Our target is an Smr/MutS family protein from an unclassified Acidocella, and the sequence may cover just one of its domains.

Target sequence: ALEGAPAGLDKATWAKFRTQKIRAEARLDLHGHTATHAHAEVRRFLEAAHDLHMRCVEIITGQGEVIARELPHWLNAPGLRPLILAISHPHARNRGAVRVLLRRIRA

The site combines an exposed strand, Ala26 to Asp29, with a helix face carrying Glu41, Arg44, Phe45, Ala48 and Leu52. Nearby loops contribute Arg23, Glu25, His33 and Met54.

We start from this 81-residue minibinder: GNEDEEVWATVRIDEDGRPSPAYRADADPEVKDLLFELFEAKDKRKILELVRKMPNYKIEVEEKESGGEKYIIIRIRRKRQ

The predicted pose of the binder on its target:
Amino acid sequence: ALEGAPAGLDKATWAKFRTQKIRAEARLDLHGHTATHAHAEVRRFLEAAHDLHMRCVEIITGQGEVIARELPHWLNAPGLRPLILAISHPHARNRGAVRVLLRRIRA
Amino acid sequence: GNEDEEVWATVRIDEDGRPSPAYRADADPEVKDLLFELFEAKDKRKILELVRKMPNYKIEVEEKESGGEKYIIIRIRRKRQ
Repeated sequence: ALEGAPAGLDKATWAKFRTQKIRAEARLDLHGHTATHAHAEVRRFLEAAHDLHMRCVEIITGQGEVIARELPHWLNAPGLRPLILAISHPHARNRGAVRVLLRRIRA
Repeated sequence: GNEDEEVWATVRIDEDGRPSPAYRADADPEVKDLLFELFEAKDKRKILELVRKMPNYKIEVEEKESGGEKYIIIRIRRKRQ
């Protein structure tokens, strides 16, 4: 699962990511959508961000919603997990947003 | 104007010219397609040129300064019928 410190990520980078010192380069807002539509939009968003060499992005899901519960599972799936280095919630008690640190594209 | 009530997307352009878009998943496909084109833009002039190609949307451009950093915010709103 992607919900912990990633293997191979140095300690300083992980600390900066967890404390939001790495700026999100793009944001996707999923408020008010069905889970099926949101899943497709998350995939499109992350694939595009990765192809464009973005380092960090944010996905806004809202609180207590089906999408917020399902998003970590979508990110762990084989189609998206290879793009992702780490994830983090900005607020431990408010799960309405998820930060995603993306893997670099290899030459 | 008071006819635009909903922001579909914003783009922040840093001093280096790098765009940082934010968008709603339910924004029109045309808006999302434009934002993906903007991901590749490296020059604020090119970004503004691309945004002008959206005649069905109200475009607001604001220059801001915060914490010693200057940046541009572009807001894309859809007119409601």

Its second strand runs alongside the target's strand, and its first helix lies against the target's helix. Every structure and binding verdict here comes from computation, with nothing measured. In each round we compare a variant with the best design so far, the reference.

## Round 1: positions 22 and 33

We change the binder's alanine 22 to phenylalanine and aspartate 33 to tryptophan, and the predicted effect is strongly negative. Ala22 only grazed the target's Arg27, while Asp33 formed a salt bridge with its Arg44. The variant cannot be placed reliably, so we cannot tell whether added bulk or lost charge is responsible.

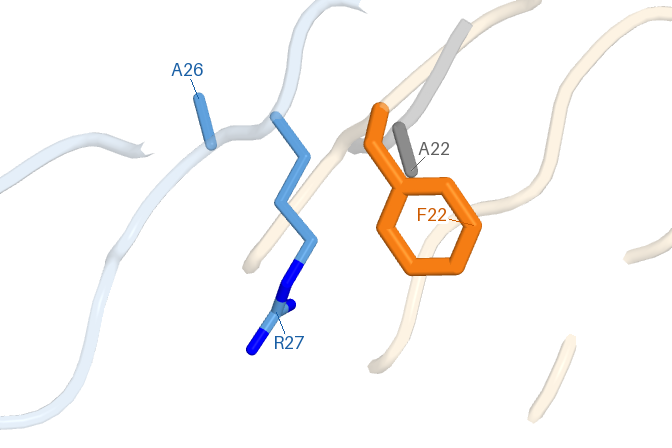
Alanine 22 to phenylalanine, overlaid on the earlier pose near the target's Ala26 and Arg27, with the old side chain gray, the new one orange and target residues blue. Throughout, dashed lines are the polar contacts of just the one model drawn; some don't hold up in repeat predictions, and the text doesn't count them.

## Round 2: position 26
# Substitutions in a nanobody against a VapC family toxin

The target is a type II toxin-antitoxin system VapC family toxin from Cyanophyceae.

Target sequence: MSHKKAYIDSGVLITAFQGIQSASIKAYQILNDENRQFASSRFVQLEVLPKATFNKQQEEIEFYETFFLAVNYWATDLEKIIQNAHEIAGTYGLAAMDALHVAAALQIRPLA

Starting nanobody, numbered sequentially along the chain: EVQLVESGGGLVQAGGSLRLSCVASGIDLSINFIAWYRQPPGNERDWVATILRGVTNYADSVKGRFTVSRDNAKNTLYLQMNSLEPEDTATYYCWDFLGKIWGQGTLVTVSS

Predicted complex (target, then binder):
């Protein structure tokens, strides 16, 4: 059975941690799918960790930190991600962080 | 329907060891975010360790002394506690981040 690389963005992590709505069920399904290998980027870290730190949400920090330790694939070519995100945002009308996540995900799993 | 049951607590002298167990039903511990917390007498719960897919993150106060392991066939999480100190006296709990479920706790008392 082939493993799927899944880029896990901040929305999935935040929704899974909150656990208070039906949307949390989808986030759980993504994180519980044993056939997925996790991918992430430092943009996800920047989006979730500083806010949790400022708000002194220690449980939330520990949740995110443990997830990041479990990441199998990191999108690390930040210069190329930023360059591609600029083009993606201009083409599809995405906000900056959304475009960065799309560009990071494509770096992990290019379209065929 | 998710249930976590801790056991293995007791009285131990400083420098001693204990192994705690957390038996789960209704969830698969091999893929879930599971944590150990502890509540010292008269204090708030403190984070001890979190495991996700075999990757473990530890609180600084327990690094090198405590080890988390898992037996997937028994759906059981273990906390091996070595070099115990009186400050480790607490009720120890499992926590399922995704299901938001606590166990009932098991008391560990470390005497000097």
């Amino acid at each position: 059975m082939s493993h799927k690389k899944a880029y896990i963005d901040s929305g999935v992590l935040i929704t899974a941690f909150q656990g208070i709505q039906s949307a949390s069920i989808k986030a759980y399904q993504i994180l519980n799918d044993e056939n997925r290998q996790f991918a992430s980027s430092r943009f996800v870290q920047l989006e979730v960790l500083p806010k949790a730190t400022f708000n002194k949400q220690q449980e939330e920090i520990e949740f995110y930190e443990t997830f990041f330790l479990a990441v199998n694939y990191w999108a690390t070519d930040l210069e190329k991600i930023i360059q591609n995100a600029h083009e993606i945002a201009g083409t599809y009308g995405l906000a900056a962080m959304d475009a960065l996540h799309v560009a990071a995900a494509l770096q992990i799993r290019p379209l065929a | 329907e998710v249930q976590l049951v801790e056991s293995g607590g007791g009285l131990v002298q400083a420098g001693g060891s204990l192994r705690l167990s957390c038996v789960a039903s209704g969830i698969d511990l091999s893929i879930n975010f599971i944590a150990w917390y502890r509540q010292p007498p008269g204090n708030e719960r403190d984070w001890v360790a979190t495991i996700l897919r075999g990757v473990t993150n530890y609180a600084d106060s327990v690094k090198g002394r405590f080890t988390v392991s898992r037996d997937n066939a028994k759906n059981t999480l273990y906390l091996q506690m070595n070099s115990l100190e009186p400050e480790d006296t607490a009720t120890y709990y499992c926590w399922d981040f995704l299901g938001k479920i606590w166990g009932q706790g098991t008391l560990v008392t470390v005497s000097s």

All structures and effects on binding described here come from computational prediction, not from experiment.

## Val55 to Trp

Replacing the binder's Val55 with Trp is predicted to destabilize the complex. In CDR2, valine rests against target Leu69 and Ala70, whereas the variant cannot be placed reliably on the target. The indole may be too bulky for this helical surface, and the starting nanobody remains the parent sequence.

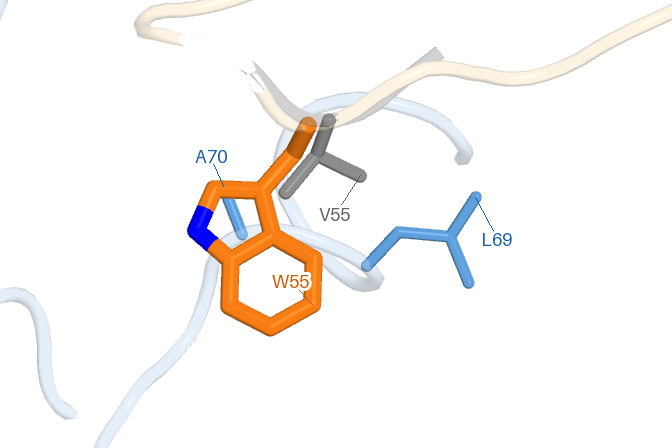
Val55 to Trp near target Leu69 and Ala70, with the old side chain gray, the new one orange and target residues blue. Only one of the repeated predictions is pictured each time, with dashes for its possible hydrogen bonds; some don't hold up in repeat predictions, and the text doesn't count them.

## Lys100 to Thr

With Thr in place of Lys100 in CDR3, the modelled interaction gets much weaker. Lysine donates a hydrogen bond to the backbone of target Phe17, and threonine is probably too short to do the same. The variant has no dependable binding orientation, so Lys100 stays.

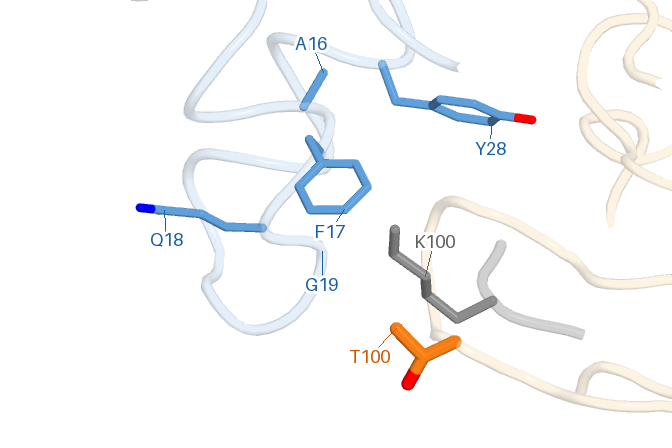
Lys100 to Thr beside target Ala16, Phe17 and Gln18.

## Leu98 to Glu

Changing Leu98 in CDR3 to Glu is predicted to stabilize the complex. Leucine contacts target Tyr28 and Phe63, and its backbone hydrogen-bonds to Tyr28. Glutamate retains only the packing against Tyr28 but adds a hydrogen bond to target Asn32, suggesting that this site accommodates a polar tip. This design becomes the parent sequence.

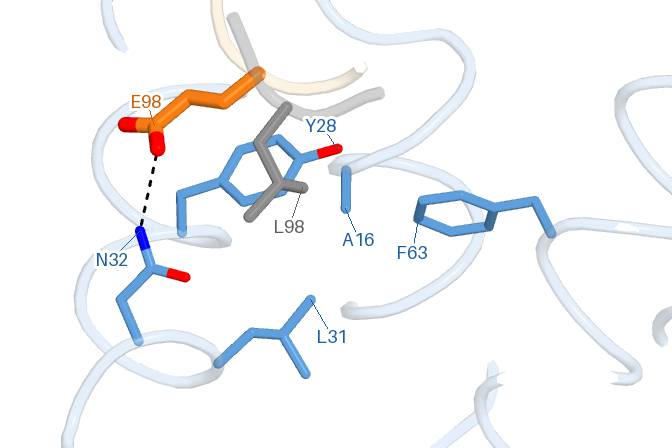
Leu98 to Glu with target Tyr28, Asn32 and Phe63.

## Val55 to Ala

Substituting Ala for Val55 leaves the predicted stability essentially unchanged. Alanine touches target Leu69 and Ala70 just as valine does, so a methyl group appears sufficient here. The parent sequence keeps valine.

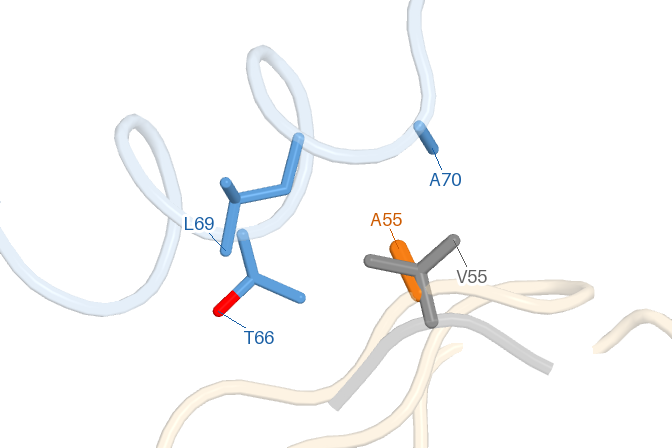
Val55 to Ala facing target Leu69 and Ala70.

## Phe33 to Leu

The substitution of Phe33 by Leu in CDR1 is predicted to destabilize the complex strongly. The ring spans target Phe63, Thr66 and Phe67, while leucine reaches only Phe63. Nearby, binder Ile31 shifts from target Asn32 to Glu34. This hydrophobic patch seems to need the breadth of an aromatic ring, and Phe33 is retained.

********************

What to do » Sift the material for lines with the string "design". Copy each one found.

Output »
Its second strand runs alongside the target's strand, and its first helix lies against the target's helix. Every structure and binding verdict here comes from computation, with nothing measured. In each round we compare a variant with the best design so far, the reference.
Changing Leu98 in CDR3 to Glu is predicted to stabilize the complex. Leucine contacts target Tyr28 and Phe63, and its backbone hydrogen-bonds to Tyr28. Glutamate retains only the packing against Tyr28 but adds a hydrogen bond to target Asn32, suggesting that this site accommodates a polar tip. This design becomes the parent sequence.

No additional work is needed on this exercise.